La transformación del talante opusdeísta, de
aquella entusiasta simplicidad apostólica de la primera
hora en la mezcla de cinismo y agresividad que practican hoy
tantos conspicuos miembros de la organización es probablemente
un tributo personal a la propia transformación de la
secta.
"La Obra -comenta Saralegui- se vuelca hoy hacia adentro,
a la solidaridad con los que son como tú, a la protección
de los hijos mediante la red escolar propia y ello incluye
una notoria hostilidad hacia las personas y los acontecimientos
que no entienden. Los desastres en la actuación pública,
"Matesa", "Rumasa", el venirse abajo
las obras comunes, han reducido la acción colectiva
y la gente de la Obra, que se siente particularmente incómoda
en la España pluralista, se concentra en la intimidad,
en la asociación selectiva."
Una parte de este nuevo talante tiene que ver con la dificultad
en asumir el pasado inmediato, en tener que pechar con la
doble verdad de su biografía colectiva. El empeño
de los superiores en disfrazar el pasado ocasiona muchos silencios
públicos y privados y los opusdeístas son incapaces
de encararse con su historia. Esa historia que, en su versión
oral, contribuyen a desvelar mis interlocutores.

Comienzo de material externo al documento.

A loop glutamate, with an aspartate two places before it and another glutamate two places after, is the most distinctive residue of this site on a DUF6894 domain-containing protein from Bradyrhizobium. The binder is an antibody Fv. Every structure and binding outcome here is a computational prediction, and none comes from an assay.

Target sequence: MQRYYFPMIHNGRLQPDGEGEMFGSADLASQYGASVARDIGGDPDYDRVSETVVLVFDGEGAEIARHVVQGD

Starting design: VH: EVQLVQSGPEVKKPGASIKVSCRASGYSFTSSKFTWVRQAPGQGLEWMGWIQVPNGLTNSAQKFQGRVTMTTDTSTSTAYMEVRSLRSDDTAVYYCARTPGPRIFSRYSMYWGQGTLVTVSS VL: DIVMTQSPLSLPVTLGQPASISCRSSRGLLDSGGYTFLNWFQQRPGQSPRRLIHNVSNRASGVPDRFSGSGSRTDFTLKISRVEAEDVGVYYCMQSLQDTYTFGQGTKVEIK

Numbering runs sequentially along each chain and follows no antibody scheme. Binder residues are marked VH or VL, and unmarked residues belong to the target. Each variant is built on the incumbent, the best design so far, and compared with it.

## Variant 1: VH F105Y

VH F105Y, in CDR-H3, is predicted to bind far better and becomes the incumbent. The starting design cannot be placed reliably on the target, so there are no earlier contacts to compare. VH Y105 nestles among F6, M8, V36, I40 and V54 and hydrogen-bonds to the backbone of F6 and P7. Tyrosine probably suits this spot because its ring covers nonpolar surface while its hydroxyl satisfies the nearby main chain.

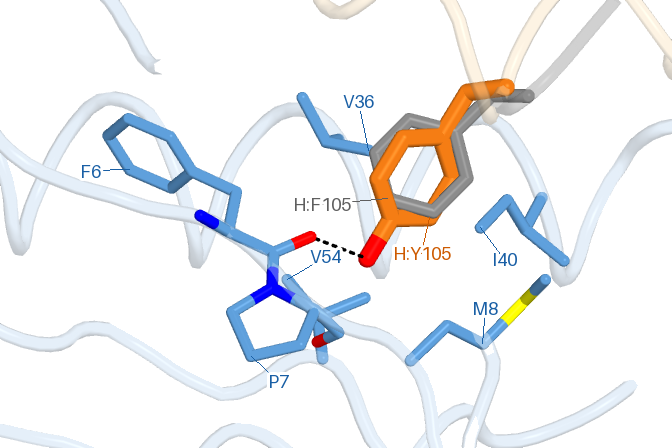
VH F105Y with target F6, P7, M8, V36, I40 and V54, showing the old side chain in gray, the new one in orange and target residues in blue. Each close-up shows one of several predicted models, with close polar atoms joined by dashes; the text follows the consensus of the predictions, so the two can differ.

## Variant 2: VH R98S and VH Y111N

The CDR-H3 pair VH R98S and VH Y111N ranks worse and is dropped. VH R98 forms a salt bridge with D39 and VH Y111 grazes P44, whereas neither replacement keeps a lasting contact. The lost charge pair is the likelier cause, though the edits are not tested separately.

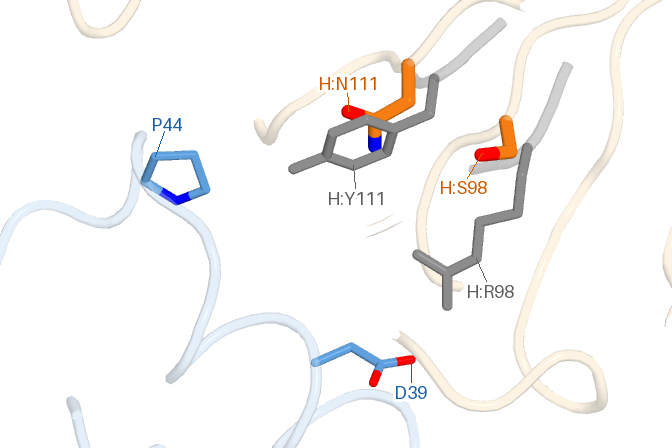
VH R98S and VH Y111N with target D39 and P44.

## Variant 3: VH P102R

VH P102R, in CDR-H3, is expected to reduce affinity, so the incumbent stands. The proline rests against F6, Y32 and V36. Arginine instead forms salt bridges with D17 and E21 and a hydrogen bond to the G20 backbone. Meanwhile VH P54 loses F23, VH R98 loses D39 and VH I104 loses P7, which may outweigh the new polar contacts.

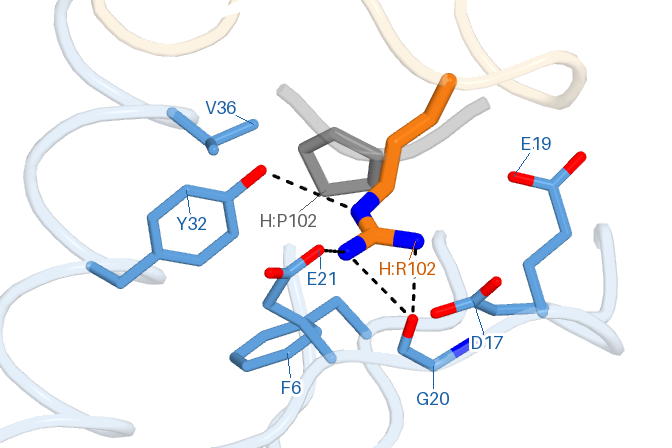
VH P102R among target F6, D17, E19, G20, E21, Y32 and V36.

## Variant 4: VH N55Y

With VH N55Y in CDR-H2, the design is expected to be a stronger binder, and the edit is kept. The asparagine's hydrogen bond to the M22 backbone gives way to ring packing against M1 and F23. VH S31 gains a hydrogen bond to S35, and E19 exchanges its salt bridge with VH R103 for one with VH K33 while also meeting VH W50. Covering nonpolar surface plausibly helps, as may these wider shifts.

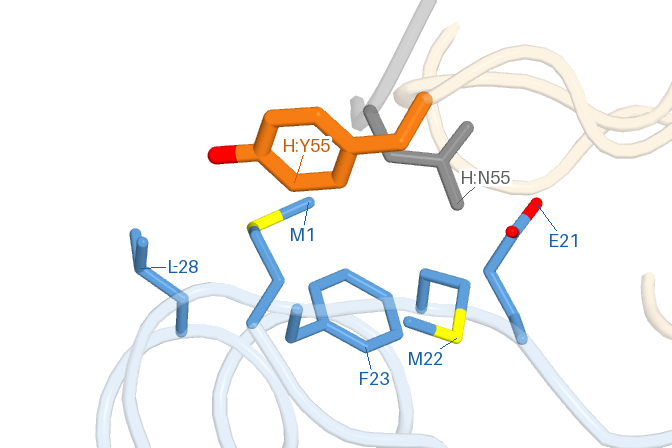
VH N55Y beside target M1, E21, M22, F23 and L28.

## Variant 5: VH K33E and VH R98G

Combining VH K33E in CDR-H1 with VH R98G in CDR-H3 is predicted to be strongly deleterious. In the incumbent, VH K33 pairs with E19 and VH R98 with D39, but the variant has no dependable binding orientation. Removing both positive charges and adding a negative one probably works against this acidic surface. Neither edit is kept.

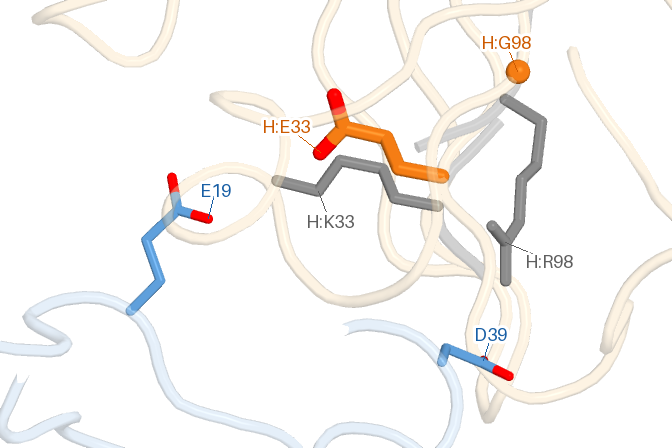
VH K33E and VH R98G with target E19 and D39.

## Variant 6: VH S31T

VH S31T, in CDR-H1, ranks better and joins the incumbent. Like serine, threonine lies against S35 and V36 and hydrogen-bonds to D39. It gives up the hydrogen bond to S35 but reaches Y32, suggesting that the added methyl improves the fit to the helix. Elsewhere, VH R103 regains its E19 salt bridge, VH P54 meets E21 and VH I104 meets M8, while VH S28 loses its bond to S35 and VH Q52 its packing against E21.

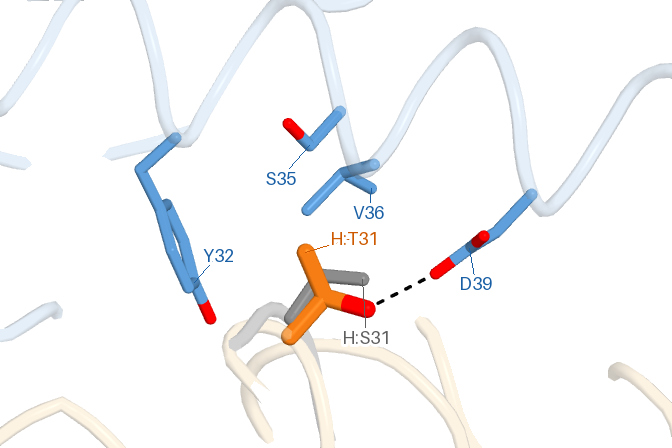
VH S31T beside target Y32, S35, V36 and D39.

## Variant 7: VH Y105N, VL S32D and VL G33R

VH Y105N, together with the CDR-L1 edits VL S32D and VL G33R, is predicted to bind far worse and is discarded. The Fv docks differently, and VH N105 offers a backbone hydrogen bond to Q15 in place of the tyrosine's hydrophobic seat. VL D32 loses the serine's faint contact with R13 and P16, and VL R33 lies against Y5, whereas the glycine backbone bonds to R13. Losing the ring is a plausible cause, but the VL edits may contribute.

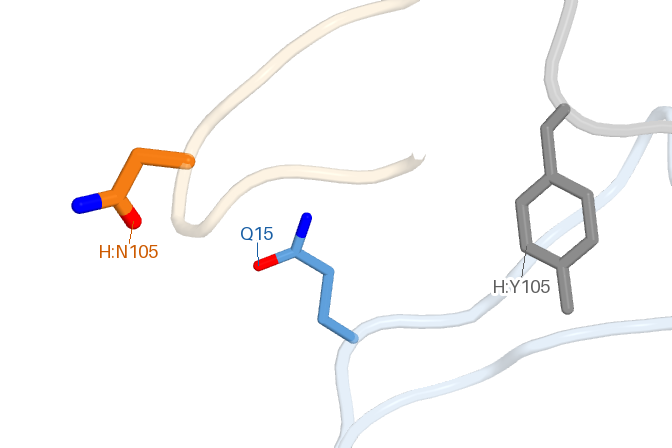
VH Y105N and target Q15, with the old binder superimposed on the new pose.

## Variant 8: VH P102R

La sociología del Opus Dei se ha hecho principalmente
en clave masculina. Los temas del poder político y
económico, las disputas eclesiásticas, los conflictos
de interés, prevalecen en la atención de observadores
y críticos y contribuyen a marcar el terreno en el
que se defienden los voceros de la institución. Por
eso he sentido mucho no poder contar finalmente con la mayor
parte de los materiales que me proporcionó en su día
María del Carmen Tapia. Ella, como María Angustias
Moreno y otras mujeres que comienzan a contar su peripecia
opusdeística, tienen un acercamiento al tema más
rico, más humano y, por supuesto, más dramático.
La razón de la omisión es que María del
Carmen ha llegado a un acuerdo con un editor norteamericano
para publicar su propio
libro y, si persiste en el empeño, su narración
promete ser tan interesante o más que ésta.